La détresse de l’appelante suivante, 18 ans, est palpable. Que peut-il faire ? propose prudemment Olivier afin de l’encourager à s’exprimer. Elle ne sait pas trop, ne va “vraiment pas bien”, “il y a pas longtemps”, elle a “écrit une lettre”, oui, une lettre d’adieu, elle a “plein d’idées suicidaires”. La jeune fille, qui ressent de grandes angoisses, vit toute seule. Il faudrait qu’elle accepte de se rendre aux urgences de sa ville mais s’y refuse. Ce soir, elle ne sait pas si ça va aller, elle a compris que le 31 14, la ligne d’appel de prévention du suicide, fonctionnait toute la nuit.
Quelques minutes plus tard, un nouveau message s’affiche sur le chat. Cette fois-ci, il s’agit d’une lycéenne sous pression. Le stress de ne pas être acceptée en école d’informatique l’année prochaine à cause de ses notes médiocres, l’absence d’ami.es, des parents indisponibles… elle multiplie les absences en cours, pleure sans arrêt. À côté d’Olivier, une autre écoutante, au téléphone cette fois-ci, conseille à une interlocutrice de se rendre à la Maison des adolescents de sa ville : “Vous en avez beaucoup sur les épaules, cela vous ferait du bien d’avoir quelqu’un à qui parler, vous êtes très seule.”
C’est une fin de journée comme une autre au dispositif de prévention et d’information sur la santé destiné aux jeunes, observatoire privilégié de ceux et surtout celles qui chancellent. Les filles sont majoritaires. Ce n’est pas que les garçons se portent bien, non. La crise sanitaire n’a épargné ni les unes, ni les autres, elle a particulièrement eu un impact sur la santé psychique des plus jeunes générations.
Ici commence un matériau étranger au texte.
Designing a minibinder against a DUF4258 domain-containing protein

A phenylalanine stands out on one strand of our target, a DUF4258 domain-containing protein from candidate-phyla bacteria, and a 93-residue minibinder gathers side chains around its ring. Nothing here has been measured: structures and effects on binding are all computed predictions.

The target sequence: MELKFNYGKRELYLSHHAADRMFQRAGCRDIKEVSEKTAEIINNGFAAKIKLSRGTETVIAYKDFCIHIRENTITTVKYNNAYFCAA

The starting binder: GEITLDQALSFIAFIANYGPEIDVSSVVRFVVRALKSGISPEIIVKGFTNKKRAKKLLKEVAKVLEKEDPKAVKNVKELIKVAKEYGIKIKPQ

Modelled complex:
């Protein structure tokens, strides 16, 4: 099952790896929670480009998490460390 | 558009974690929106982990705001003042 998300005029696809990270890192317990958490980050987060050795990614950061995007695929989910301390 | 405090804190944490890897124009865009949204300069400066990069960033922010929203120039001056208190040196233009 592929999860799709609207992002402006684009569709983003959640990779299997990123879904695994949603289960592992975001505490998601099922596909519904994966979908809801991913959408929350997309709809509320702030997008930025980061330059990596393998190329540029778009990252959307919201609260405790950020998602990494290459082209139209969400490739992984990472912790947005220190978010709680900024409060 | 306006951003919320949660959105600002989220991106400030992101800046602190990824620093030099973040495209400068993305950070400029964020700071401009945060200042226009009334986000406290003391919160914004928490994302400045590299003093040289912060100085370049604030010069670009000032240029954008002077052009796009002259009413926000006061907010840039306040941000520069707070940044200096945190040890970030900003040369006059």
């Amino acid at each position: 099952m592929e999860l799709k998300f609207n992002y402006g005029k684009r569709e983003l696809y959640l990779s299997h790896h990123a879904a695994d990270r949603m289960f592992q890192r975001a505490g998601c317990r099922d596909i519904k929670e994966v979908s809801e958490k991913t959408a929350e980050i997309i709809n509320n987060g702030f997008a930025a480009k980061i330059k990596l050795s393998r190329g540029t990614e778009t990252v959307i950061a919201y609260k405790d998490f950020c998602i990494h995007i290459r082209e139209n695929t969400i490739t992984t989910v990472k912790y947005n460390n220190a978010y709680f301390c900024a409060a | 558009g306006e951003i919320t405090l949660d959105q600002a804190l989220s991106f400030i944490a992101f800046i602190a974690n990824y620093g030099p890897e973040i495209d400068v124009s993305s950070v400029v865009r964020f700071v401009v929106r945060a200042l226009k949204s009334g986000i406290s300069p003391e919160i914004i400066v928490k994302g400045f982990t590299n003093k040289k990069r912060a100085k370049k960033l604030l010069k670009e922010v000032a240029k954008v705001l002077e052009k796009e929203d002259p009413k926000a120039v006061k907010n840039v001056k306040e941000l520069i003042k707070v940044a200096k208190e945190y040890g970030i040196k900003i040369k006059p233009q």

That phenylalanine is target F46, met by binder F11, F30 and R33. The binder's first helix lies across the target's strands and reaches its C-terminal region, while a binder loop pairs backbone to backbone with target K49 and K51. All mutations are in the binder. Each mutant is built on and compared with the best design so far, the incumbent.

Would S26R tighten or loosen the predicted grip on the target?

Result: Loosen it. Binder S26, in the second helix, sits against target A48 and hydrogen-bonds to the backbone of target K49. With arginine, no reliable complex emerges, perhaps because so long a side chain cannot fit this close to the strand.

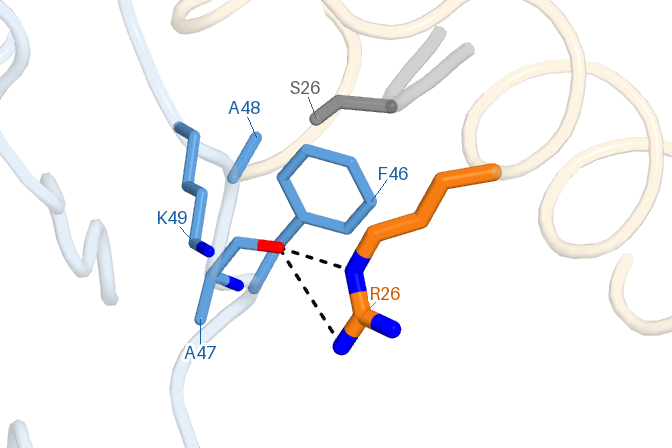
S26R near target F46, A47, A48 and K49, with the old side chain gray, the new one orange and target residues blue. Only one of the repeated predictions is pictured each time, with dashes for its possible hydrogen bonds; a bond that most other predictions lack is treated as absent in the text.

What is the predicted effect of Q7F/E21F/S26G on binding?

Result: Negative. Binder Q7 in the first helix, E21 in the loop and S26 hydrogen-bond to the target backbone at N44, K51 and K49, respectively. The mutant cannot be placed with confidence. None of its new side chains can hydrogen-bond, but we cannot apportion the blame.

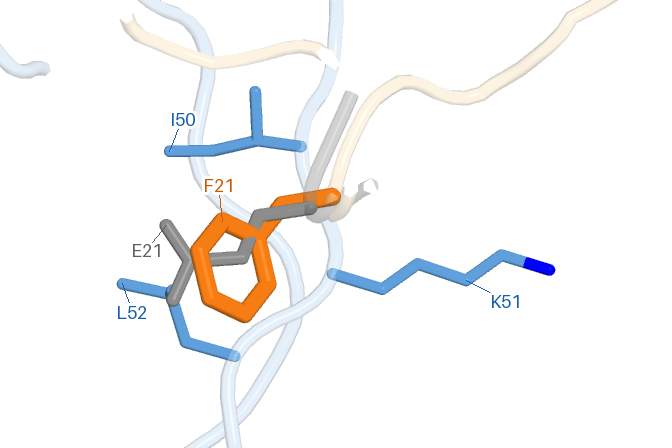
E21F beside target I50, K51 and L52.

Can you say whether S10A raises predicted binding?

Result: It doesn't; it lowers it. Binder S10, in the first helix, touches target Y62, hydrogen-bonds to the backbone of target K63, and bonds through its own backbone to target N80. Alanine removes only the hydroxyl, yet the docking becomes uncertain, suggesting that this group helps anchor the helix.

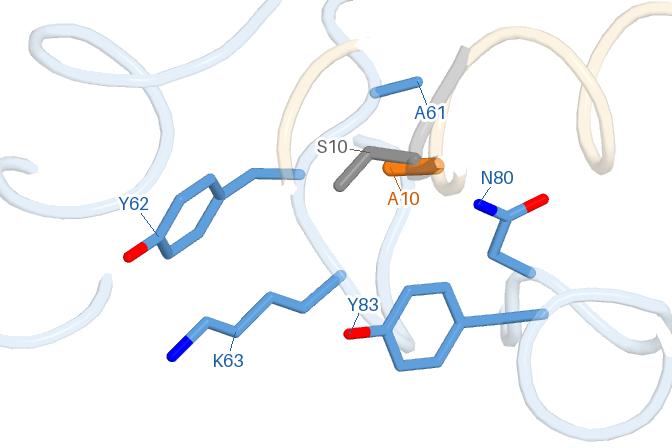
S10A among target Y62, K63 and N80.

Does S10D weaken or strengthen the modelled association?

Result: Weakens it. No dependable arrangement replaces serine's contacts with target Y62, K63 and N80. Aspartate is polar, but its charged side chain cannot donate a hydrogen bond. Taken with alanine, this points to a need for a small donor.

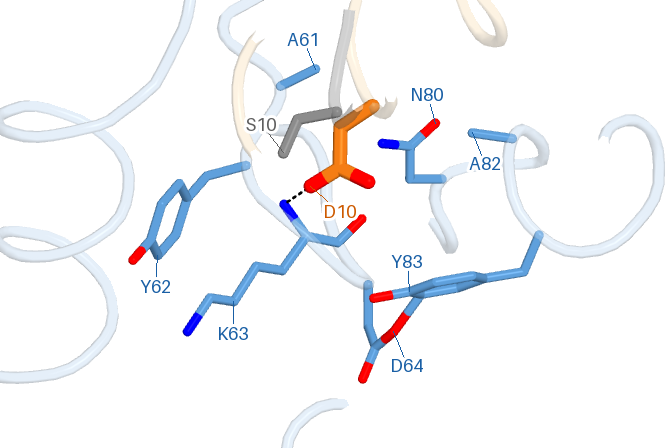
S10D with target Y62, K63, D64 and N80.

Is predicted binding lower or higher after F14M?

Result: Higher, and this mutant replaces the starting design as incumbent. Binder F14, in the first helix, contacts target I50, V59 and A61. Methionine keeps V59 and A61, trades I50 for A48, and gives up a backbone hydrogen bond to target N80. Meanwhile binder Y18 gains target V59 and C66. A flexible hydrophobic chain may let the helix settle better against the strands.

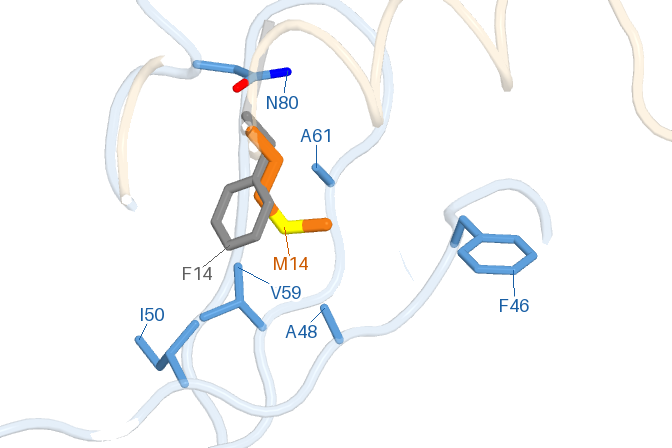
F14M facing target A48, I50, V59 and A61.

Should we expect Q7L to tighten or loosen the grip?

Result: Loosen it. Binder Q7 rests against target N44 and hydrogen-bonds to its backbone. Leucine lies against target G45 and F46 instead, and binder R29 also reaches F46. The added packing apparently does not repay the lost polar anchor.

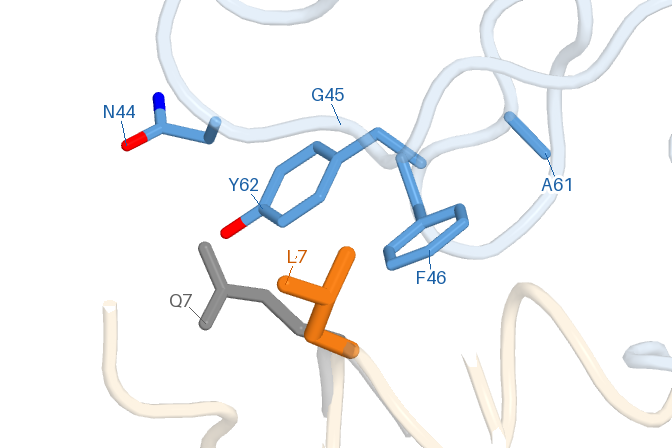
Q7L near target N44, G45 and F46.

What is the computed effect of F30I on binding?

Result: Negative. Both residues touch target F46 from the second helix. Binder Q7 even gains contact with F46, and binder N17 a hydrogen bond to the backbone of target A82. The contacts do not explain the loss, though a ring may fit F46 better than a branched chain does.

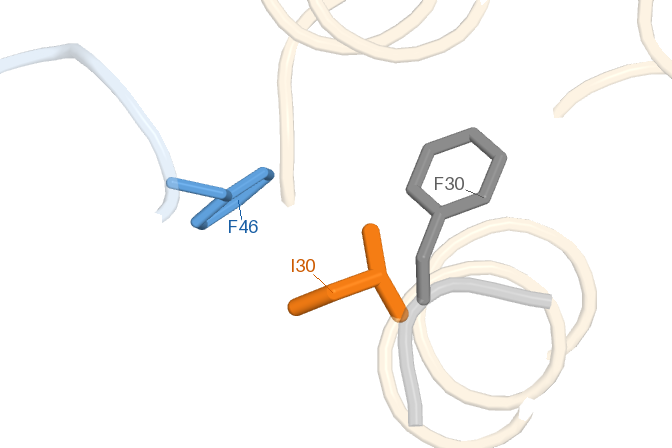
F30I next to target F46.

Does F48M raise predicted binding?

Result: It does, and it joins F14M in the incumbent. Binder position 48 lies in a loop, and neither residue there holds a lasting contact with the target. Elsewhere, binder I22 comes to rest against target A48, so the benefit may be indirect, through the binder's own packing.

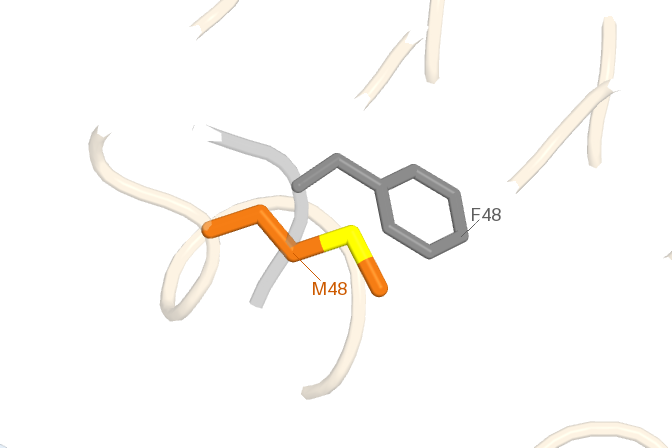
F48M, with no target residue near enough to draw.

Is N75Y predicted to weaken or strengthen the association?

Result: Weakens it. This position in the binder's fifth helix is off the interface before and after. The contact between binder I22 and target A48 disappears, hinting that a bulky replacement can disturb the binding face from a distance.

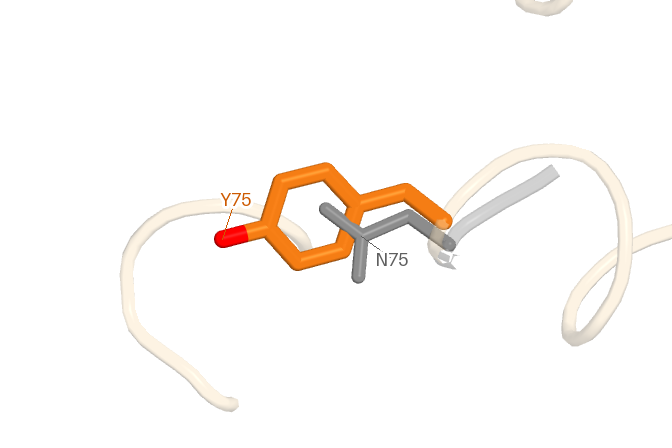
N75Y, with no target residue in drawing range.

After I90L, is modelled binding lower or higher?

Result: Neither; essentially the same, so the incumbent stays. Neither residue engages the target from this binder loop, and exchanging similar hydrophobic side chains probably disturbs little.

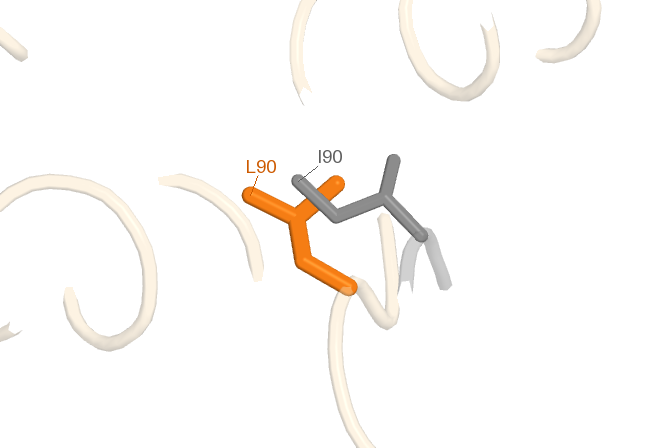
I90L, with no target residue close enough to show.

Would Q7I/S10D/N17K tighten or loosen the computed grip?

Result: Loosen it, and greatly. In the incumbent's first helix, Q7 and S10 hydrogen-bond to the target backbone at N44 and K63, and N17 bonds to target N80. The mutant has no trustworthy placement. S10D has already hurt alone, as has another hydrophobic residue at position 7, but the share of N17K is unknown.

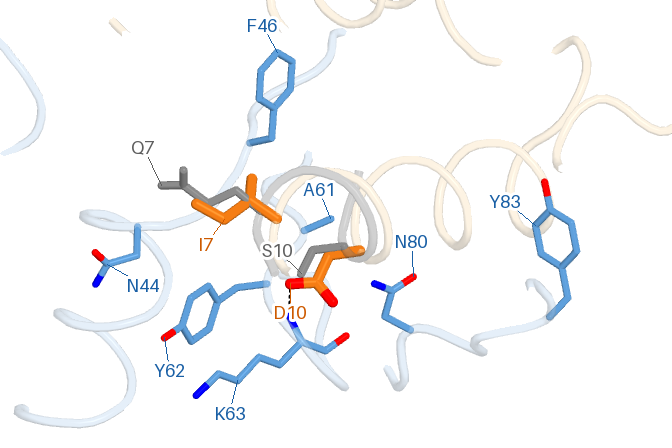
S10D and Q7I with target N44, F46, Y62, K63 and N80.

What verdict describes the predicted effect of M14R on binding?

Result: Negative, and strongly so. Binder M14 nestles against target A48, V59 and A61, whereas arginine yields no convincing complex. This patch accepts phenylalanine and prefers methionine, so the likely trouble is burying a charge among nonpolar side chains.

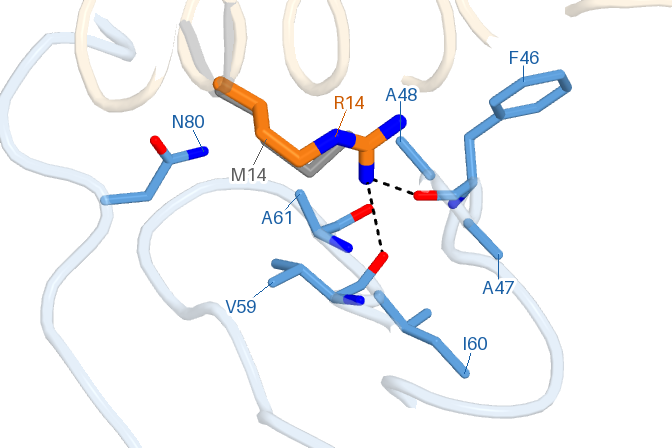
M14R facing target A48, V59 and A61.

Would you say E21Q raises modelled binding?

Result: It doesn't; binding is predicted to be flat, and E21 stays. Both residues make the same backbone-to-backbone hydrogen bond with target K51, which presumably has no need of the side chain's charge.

Mais le mal-être des adolescentes ressort nettement dans plusieurs indicateurs. Phénomène inquiétant, il perdure. En 2021, le nombre “des hospitalisations associées à une lésion auto-infligée” est marqué “par une forte augmentation chez les filles” de 10 à 19 ans, selon l’étude “L’état de santé de la population en France“, rendue publique en septembre dernier par la Direction de la recherche, des études, de l’évaluation et des statistiques (Drees), et atteint “des niveaux sans précédents”. Comparés à la période pré-Covid, ces séjours s’accompagnent “d’une plus forte fréquence des passages en soins intensifs et du recours à des moyens létaux violents”.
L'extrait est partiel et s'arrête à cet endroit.